Goldstein cold-e-mailed 100 high-tech executives in the Boston area. Sagan was one of the few who responded.

He and his wife, Ann, were hooked from the start. The way he sees it, quality education is a civil right — and bad schools perpetuate a cycle of poverty.

"Without basic math, writing and reasoning skills, the odds (of rising) are a billion to one," he said. "You might as well just go buy a lottery ticket, is my guess in terms of your odds of getting out of poverty."

Goldstein says the couple made a large donation to help open the school — reportedly six figures, though neither Sagan nor Goldstein would say how much.

Match Spark

Sagan served as an adviser to the school, helping it navigate the difficult startup. He helped design the mechanisms by which Match could borrow money, and calmed bank worries by guaranteeing some of the debt.

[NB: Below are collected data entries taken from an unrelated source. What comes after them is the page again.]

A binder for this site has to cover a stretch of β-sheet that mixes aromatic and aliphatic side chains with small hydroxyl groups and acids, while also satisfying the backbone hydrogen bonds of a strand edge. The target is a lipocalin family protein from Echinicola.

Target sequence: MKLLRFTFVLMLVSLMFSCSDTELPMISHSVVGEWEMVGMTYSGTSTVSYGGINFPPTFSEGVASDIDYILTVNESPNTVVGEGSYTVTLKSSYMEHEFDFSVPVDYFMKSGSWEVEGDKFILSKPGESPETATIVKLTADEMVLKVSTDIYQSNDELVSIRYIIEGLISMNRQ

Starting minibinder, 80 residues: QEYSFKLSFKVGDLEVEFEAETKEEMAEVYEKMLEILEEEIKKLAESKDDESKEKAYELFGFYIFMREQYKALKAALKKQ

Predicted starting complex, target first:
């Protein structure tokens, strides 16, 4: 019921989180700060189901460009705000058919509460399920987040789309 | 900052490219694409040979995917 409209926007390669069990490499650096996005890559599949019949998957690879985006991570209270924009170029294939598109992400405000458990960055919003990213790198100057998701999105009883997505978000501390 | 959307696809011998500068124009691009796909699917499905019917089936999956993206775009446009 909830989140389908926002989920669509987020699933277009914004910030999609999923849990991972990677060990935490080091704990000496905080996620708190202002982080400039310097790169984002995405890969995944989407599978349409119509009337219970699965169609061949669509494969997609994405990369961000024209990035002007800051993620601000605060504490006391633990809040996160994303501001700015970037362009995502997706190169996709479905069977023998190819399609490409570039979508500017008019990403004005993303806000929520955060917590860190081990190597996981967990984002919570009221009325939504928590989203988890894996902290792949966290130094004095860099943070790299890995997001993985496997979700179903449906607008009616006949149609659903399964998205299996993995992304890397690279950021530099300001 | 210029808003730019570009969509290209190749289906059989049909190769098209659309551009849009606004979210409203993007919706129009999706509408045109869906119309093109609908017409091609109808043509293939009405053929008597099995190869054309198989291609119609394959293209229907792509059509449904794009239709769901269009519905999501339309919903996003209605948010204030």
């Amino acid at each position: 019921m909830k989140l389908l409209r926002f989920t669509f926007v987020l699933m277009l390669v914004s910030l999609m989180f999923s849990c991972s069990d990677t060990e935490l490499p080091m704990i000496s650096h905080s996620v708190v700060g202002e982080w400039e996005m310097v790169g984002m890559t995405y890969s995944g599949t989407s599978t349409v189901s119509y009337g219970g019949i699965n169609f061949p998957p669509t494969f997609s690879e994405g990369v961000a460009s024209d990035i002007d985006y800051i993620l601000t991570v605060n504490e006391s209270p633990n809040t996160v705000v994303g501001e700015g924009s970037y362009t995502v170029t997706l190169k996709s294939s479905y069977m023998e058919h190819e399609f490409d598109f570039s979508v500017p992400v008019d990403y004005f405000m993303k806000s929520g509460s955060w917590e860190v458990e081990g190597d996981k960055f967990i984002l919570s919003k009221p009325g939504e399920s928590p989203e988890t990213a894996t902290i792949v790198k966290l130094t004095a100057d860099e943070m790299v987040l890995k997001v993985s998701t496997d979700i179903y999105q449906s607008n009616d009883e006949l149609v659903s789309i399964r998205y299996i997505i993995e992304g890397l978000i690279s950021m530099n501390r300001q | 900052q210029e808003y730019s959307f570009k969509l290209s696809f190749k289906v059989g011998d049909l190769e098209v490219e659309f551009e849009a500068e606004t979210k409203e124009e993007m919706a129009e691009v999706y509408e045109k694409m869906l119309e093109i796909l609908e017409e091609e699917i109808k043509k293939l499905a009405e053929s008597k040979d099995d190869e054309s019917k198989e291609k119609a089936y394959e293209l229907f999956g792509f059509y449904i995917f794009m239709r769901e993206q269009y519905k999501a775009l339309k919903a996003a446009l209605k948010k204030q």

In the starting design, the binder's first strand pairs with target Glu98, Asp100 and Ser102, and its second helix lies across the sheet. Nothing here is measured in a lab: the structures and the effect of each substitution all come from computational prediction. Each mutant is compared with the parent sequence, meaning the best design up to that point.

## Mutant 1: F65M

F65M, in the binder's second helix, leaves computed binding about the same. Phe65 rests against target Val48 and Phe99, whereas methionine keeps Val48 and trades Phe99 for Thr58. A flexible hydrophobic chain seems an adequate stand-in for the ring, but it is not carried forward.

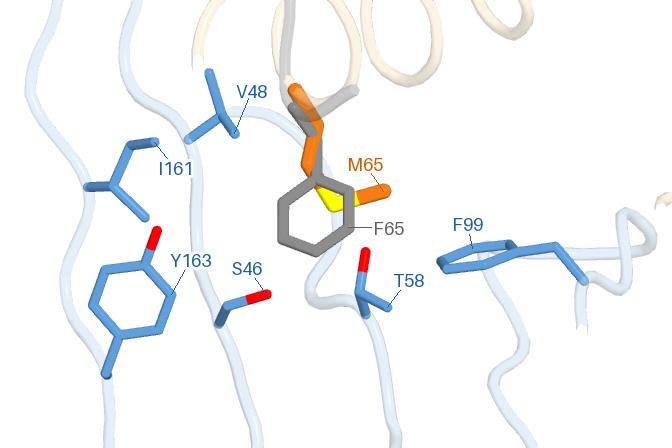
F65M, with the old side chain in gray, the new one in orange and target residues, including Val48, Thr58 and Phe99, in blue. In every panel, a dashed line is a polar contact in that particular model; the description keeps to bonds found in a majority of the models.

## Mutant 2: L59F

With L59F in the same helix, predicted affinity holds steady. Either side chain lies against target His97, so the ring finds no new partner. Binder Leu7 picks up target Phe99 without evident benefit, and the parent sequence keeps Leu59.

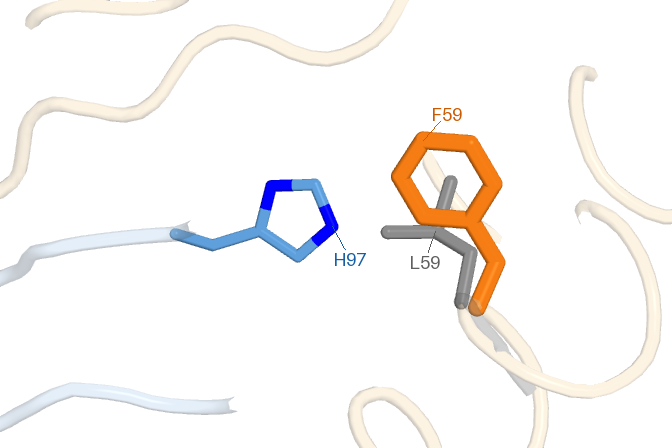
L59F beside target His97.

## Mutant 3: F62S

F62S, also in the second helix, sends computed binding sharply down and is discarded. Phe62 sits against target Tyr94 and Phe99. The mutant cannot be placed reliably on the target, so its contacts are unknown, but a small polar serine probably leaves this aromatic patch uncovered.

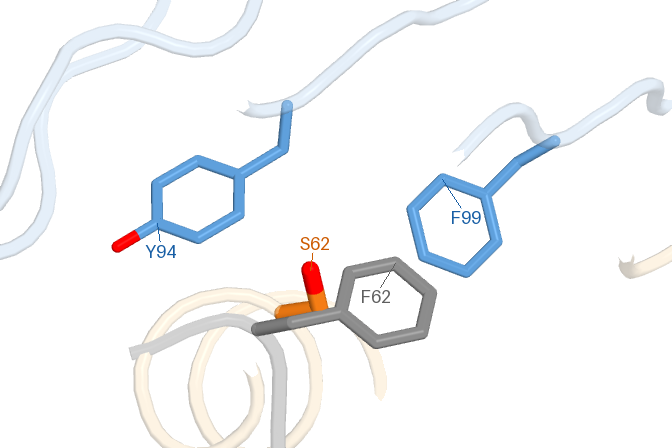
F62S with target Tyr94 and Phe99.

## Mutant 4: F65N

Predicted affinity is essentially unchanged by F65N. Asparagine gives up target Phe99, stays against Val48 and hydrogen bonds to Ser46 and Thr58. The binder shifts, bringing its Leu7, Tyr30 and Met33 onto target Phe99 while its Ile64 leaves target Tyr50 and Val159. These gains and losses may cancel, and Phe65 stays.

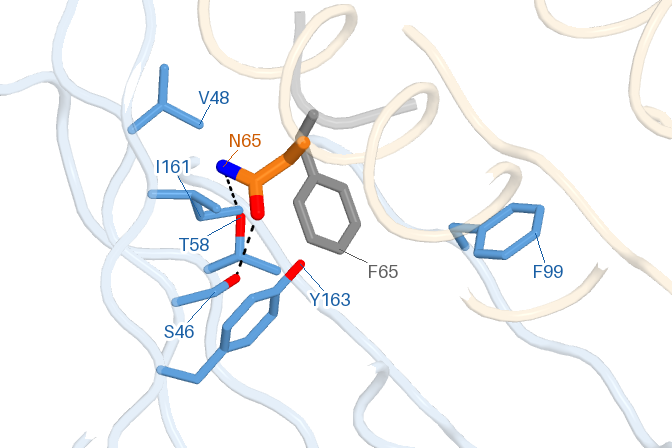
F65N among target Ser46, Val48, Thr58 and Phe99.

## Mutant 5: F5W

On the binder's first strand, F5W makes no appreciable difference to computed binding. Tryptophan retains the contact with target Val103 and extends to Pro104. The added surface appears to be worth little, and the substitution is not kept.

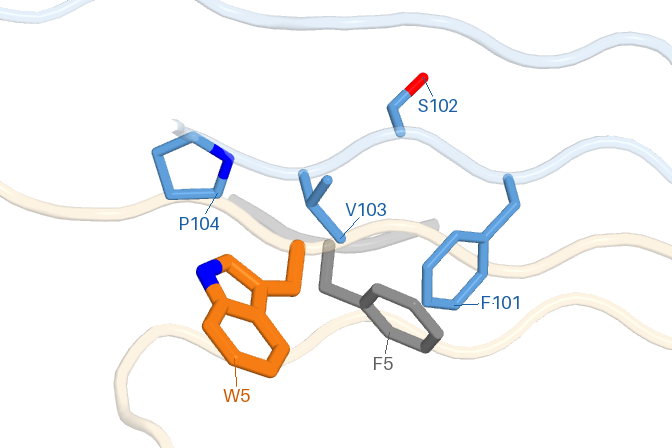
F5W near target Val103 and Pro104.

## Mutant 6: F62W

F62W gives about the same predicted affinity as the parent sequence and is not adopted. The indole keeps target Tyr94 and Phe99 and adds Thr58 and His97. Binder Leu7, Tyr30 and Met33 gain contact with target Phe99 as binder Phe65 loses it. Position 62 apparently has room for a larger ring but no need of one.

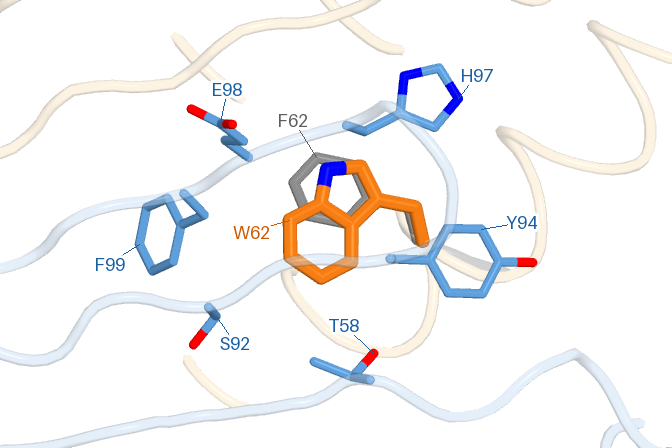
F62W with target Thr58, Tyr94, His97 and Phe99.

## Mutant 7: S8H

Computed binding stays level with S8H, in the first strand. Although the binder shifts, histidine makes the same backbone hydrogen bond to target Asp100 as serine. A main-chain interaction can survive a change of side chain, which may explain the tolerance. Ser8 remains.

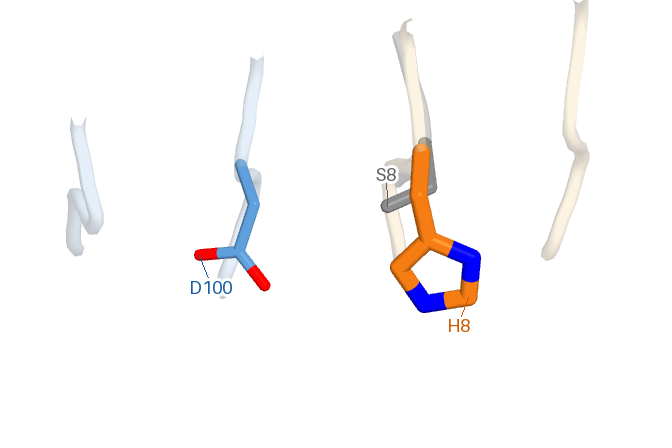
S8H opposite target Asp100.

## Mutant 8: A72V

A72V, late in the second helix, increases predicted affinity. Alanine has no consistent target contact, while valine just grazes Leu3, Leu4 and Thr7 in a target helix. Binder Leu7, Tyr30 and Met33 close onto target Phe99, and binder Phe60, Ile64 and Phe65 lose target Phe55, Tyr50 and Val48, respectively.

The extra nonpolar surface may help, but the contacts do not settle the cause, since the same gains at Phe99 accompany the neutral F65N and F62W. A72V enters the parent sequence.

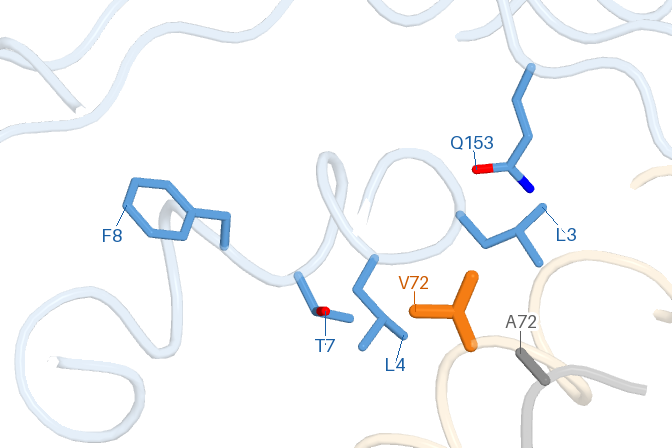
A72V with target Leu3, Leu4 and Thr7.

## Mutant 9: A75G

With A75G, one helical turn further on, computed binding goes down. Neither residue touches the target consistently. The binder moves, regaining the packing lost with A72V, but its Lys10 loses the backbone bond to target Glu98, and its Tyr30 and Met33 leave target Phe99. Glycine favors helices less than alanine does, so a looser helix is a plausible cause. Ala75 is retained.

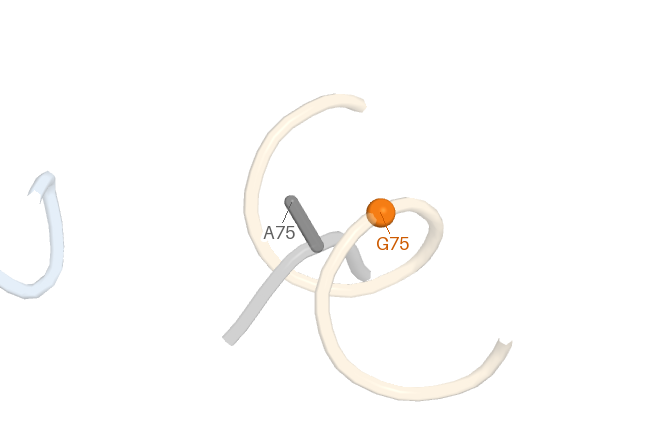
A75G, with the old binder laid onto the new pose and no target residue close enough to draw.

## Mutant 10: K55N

"They wouldn't look at deals like ours until the Sagans came along," Goldstein said of lenders.

Ann Sagan, who has master's degrees in business administration and education, serves as Match's academic dean. She draws no salary, the school says.

Match took in its first students in 2000. In one more year, its oldest students will be graduating from college and looking for jobs.

"The kids that we can't wait for are, No. 1, our first alum that takes a teaching job at the school," Goldstein said. "And for Paul, it's probably the first alum who gets a job at Akamai. With either one, that's how we'll know we made it."

BY KEVIN HARLIN

This article was published on Tuesday 26 September, 2006.